The anger surrounding the sharp decline in the value of Facebook shares deepened yesterday when investors who have lost millions discovered that its founder apparently saved more than £110m by selling early.
Mark Zuckerberg, the social network's founder, sold shares in the company worth £720m on Friday, the day it floated on New York's Nasdaq stock market. But the price plummeted soon afterwards, from the $38 a share (£23.95) at which Mr Zuckerberg sold his stock. The price difference meant Mr Zuckerberg saved £111m by getting out early.
The shares closed at $32 on Wednesday, 15 per cent below the float price.
Some investors are now suing Facebook and the banks that organised its public listing for not revealing information about the firm's financial health prior to flotation. One of the lawsuits filed in New York by three investors alleges that the company's documents about its initial public offering, or IPO, included various statements that were not true.
A major point of contention is the claim that a "severe reduction in revenue growth" – linked to the growing numbers of users accessing the website on mobile phones rather than computers – was concealed.
Facebook, which is being sued as a company along with Mr Zuckerberg, other leading executives at the company and its lead underwriters – Morgan Stanley and Goldman Sachs – has denied the claims. Another lawsuit filed in California claims Facebook and its banks actively misled investors. The banks deny any wrongdoing.

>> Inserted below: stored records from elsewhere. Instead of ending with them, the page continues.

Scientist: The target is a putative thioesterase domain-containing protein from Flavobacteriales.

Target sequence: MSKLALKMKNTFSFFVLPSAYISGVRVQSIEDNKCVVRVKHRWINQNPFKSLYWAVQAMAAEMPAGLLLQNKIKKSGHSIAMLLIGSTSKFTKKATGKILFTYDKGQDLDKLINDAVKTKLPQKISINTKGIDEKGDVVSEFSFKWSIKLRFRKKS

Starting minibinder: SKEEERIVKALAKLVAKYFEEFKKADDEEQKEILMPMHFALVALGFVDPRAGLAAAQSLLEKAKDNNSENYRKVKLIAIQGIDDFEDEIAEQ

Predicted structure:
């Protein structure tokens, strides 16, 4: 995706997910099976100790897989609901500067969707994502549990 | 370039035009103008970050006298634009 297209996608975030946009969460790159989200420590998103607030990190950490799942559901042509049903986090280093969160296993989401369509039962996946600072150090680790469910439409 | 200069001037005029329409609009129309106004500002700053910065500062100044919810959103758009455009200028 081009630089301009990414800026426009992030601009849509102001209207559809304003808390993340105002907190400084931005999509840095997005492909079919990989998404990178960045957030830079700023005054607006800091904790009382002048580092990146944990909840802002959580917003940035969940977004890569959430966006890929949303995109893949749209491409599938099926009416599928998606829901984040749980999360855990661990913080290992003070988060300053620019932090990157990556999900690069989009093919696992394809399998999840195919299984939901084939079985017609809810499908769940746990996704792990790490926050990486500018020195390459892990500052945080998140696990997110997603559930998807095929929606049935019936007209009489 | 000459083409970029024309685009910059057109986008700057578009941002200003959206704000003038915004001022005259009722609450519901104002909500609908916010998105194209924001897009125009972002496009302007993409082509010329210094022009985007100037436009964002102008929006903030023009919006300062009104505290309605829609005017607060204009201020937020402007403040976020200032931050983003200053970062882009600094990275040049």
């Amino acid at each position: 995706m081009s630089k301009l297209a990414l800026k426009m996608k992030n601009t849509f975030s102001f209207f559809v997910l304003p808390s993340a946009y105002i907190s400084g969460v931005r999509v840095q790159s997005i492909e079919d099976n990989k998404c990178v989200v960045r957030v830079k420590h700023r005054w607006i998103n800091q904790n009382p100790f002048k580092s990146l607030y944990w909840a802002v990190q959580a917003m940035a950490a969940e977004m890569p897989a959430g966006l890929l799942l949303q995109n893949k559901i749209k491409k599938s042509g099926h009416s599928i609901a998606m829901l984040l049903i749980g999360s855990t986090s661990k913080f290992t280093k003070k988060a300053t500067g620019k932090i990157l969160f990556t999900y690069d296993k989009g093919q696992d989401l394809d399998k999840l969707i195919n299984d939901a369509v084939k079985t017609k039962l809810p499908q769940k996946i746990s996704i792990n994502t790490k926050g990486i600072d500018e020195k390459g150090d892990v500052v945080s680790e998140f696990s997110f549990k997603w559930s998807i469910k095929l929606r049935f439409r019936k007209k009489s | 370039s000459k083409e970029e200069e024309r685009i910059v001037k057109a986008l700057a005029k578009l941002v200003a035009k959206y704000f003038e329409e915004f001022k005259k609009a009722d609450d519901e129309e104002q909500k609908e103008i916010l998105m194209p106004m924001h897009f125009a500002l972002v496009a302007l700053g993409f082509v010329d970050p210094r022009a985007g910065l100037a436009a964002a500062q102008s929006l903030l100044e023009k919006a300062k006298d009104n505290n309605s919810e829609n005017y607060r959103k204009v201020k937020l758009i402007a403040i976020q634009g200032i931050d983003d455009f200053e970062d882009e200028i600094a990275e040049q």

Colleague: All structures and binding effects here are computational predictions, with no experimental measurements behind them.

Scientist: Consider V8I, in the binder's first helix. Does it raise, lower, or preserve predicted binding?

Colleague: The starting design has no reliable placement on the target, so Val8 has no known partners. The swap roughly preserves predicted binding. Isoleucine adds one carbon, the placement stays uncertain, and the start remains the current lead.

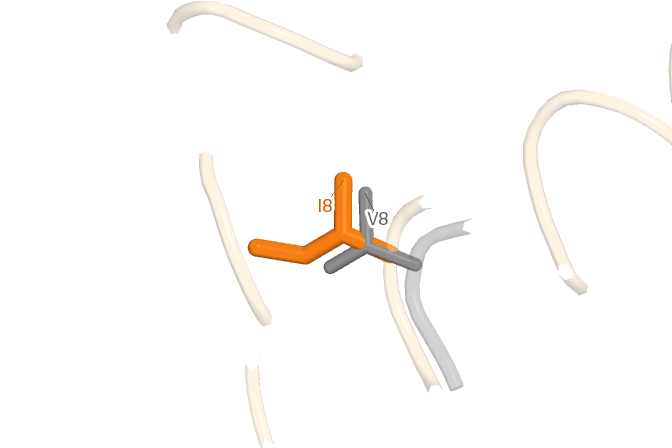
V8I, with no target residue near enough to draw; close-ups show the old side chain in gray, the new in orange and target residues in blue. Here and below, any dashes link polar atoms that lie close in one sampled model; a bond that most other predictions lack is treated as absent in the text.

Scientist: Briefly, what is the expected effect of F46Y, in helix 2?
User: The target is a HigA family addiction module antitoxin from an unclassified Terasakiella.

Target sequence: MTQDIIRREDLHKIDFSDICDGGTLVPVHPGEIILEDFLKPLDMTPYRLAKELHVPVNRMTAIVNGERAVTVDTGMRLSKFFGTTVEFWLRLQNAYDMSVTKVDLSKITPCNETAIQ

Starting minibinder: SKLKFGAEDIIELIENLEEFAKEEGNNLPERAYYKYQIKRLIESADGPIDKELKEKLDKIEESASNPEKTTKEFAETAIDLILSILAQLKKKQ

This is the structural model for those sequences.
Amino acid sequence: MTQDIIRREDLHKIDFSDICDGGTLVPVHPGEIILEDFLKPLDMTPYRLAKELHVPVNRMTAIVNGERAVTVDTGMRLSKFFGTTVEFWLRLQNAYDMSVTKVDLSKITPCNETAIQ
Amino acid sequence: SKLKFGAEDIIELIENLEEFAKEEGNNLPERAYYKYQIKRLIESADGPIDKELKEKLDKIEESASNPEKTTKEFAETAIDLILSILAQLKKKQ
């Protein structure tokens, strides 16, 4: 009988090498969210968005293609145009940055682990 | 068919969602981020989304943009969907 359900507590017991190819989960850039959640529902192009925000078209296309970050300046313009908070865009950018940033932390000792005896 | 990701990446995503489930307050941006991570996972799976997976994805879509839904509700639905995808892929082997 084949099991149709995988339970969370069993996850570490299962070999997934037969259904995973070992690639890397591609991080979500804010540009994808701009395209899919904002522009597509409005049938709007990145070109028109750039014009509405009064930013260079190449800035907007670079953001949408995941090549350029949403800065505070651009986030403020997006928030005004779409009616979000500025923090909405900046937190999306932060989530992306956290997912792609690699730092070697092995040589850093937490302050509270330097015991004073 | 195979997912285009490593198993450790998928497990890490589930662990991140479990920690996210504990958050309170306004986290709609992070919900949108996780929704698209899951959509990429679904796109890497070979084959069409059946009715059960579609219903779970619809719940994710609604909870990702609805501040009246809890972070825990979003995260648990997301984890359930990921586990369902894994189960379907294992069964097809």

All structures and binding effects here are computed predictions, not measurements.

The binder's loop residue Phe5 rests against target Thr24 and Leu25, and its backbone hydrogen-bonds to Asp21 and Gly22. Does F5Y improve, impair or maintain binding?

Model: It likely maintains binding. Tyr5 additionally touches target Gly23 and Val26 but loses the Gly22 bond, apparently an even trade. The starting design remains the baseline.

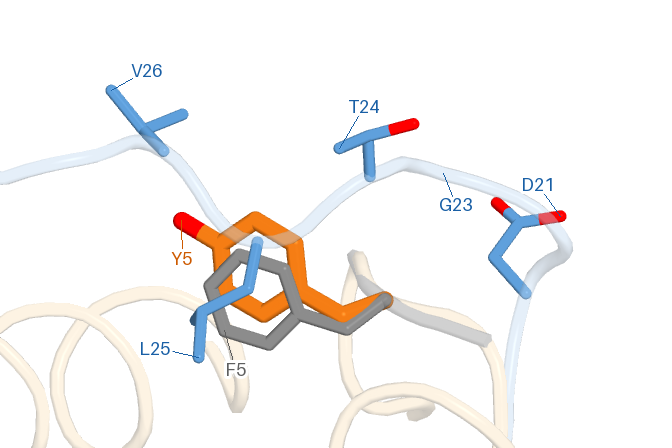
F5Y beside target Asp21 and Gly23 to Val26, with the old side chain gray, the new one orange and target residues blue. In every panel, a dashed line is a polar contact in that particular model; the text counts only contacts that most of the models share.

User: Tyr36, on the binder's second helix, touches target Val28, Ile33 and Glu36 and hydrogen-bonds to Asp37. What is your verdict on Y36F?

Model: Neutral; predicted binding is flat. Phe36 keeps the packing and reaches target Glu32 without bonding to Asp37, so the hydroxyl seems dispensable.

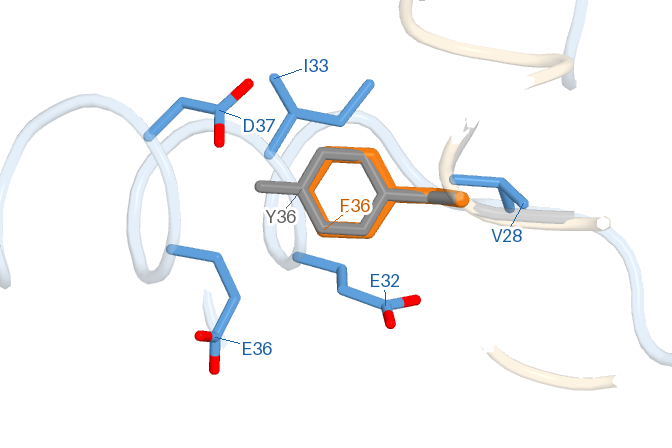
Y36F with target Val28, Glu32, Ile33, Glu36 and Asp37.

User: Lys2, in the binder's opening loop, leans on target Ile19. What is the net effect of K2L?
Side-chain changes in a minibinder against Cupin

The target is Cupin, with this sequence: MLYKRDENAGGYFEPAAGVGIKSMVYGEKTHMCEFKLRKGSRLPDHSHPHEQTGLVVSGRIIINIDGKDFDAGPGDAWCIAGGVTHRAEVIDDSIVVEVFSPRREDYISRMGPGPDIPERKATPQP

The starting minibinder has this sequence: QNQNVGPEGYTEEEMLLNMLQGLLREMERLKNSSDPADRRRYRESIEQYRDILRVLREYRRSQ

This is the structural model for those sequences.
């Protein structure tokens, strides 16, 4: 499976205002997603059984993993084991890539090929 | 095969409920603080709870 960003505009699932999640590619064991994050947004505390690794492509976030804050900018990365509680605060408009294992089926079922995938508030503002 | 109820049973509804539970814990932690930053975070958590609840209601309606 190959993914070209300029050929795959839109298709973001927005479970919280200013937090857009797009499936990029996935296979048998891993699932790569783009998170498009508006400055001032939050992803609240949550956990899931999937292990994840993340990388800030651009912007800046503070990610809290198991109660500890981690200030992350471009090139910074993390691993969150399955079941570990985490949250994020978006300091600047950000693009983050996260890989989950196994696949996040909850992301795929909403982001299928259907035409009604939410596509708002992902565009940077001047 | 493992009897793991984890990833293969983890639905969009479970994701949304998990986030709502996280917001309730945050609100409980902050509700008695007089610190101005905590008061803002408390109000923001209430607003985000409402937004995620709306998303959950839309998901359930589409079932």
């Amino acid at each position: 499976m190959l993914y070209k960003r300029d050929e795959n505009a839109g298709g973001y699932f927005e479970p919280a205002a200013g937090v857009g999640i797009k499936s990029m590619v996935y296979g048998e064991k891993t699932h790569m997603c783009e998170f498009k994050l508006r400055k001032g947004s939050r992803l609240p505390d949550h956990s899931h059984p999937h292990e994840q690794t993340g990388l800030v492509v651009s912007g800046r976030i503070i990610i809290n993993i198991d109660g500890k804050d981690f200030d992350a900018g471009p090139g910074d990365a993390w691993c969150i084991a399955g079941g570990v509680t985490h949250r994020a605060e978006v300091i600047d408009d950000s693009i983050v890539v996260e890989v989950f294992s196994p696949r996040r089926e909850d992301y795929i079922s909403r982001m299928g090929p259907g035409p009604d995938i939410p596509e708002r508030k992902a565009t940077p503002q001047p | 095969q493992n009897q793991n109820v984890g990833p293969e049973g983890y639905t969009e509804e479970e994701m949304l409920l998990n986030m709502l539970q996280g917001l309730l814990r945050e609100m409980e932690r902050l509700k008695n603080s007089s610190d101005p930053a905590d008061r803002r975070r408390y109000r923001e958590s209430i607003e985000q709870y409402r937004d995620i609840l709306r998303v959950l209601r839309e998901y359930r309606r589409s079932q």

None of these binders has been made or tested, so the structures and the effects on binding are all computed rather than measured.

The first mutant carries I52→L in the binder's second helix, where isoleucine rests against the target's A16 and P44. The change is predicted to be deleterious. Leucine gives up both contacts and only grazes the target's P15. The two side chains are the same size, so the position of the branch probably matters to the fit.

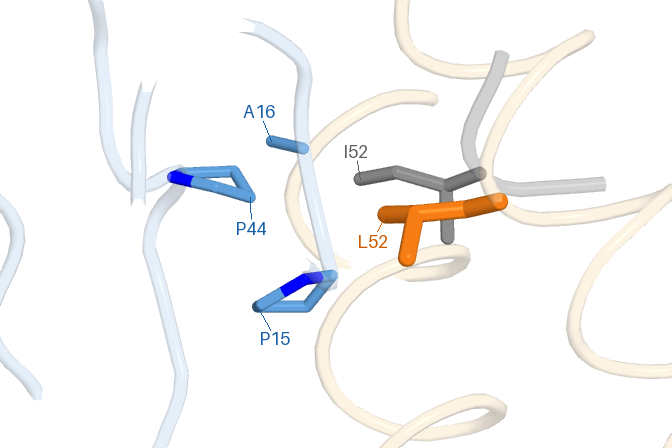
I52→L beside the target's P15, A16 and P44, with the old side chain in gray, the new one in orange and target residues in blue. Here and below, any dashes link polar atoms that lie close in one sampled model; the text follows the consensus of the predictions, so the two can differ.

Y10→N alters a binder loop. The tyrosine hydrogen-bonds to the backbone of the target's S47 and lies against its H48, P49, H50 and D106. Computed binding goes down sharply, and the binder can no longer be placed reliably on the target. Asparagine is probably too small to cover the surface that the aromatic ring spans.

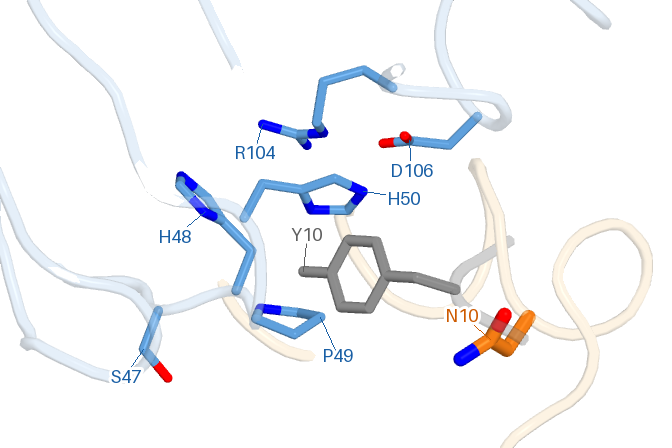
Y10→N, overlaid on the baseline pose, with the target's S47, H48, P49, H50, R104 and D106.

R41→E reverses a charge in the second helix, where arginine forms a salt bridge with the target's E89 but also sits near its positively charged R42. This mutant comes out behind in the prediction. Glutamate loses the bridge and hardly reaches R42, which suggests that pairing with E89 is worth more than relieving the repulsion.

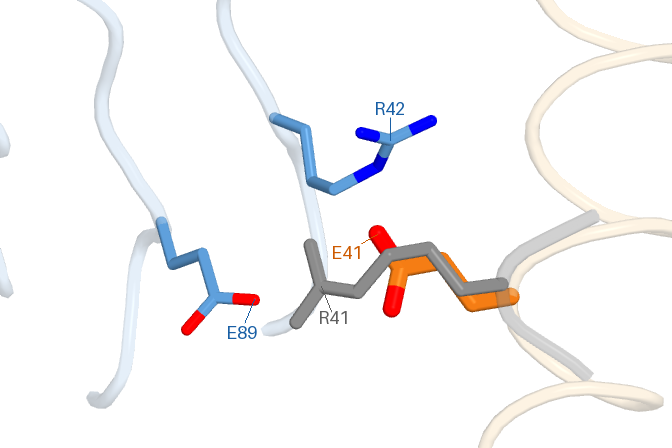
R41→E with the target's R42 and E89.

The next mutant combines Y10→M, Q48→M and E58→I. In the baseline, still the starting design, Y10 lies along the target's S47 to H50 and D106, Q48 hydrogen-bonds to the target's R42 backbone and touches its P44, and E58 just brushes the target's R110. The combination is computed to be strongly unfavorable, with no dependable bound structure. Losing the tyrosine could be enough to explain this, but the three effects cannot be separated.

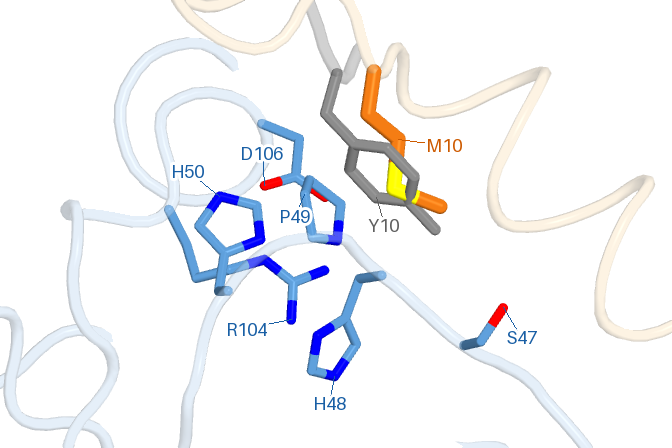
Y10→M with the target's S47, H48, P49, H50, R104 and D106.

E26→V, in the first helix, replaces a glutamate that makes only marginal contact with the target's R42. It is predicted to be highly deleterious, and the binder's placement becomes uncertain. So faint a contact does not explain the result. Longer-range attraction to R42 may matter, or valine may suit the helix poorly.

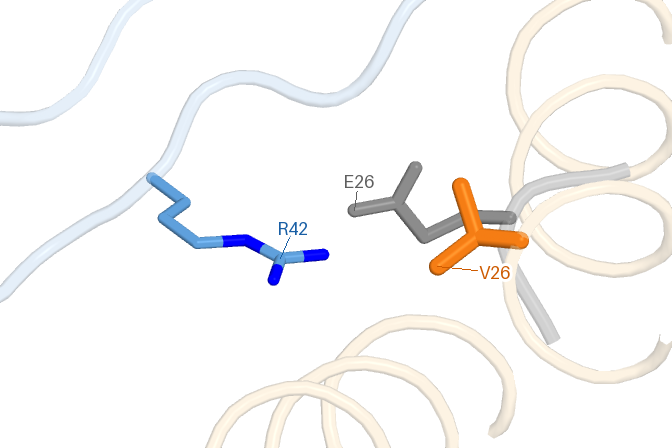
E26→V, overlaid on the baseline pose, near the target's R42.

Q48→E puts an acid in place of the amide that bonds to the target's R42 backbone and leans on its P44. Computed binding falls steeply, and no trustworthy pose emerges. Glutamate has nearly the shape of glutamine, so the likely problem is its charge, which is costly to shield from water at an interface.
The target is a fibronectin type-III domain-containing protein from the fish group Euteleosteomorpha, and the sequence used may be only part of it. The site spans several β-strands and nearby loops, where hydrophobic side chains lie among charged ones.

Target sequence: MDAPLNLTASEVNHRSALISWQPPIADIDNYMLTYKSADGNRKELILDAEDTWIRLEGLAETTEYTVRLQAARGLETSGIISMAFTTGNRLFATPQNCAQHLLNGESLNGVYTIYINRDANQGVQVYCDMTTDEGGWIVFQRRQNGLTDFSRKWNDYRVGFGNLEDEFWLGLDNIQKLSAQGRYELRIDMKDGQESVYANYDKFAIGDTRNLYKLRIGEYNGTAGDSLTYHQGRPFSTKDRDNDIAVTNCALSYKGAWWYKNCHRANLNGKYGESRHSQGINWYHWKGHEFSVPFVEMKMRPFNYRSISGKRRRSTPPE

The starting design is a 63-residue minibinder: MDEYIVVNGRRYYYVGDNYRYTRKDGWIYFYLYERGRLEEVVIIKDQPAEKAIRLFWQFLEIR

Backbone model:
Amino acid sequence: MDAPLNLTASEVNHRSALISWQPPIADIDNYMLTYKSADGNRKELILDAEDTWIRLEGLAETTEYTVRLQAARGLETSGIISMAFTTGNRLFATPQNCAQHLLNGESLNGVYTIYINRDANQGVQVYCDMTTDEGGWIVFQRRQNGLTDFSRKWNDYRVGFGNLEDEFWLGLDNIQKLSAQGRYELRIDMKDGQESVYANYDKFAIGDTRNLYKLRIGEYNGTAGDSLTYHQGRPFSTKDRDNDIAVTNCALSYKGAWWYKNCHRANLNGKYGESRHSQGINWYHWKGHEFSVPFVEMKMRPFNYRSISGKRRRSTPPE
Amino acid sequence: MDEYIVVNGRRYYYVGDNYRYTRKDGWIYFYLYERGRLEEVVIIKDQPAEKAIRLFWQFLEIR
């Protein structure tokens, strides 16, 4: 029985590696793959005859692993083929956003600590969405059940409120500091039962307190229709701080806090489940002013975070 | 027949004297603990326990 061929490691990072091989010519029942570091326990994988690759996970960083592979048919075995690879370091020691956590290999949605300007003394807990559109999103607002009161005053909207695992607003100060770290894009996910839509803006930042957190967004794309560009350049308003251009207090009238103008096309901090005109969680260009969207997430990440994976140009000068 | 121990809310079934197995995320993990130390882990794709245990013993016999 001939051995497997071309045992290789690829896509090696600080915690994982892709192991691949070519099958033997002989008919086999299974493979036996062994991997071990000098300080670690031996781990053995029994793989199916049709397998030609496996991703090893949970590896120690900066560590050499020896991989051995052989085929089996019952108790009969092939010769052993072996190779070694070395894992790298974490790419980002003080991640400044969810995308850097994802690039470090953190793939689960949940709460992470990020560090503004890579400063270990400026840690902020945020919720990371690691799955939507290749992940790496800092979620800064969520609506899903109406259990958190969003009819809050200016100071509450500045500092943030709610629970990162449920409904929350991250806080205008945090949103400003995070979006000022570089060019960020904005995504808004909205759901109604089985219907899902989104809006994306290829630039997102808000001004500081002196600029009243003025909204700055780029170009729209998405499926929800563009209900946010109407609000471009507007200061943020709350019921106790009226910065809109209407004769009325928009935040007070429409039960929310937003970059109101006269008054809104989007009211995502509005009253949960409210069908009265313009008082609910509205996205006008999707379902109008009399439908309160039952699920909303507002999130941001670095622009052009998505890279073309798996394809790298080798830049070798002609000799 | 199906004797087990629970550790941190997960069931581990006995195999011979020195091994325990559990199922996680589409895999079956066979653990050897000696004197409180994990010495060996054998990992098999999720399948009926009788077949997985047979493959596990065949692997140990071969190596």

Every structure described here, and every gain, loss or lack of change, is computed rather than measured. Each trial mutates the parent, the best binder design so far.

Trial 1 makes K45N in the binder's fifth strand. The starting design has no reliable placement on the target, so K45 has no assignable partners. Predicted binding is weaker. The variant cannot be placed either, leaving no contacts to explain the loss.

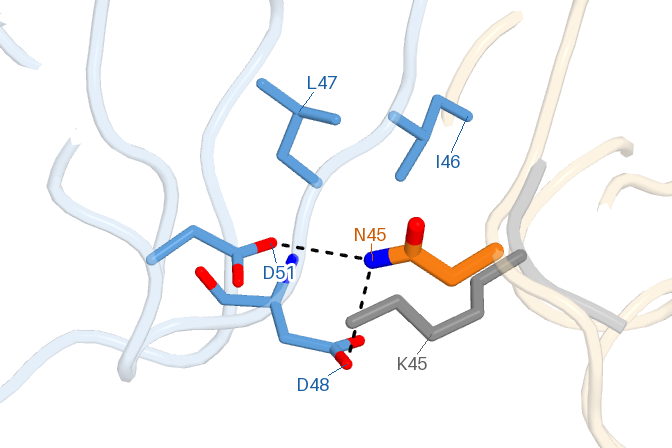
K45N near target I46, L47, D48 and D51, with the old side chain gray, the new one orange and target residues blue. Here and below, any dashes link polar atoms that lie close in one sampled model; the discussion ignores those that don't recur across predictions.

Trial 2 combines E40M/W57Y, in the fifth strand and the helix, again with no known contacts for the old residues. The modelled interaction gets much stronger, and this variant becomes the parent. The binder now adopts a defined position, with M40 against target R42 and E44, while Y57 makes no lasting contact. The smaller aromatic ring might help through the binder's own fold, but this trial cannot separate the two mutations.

However, the claim that Mr Zuckerberg was able to profit by selling his shares in the knowledge that the share value would likely decline, while others bought in without the benefit of the facts, has heightened the controversy.
It has even led to the term "Zucked" being coined to describe what happened to the investors who lost money.
The US Senate Banking Committee has announced it is to investigate the affair, after which its chairman, Senator Tim Johnson, will decide if public hearings should be held.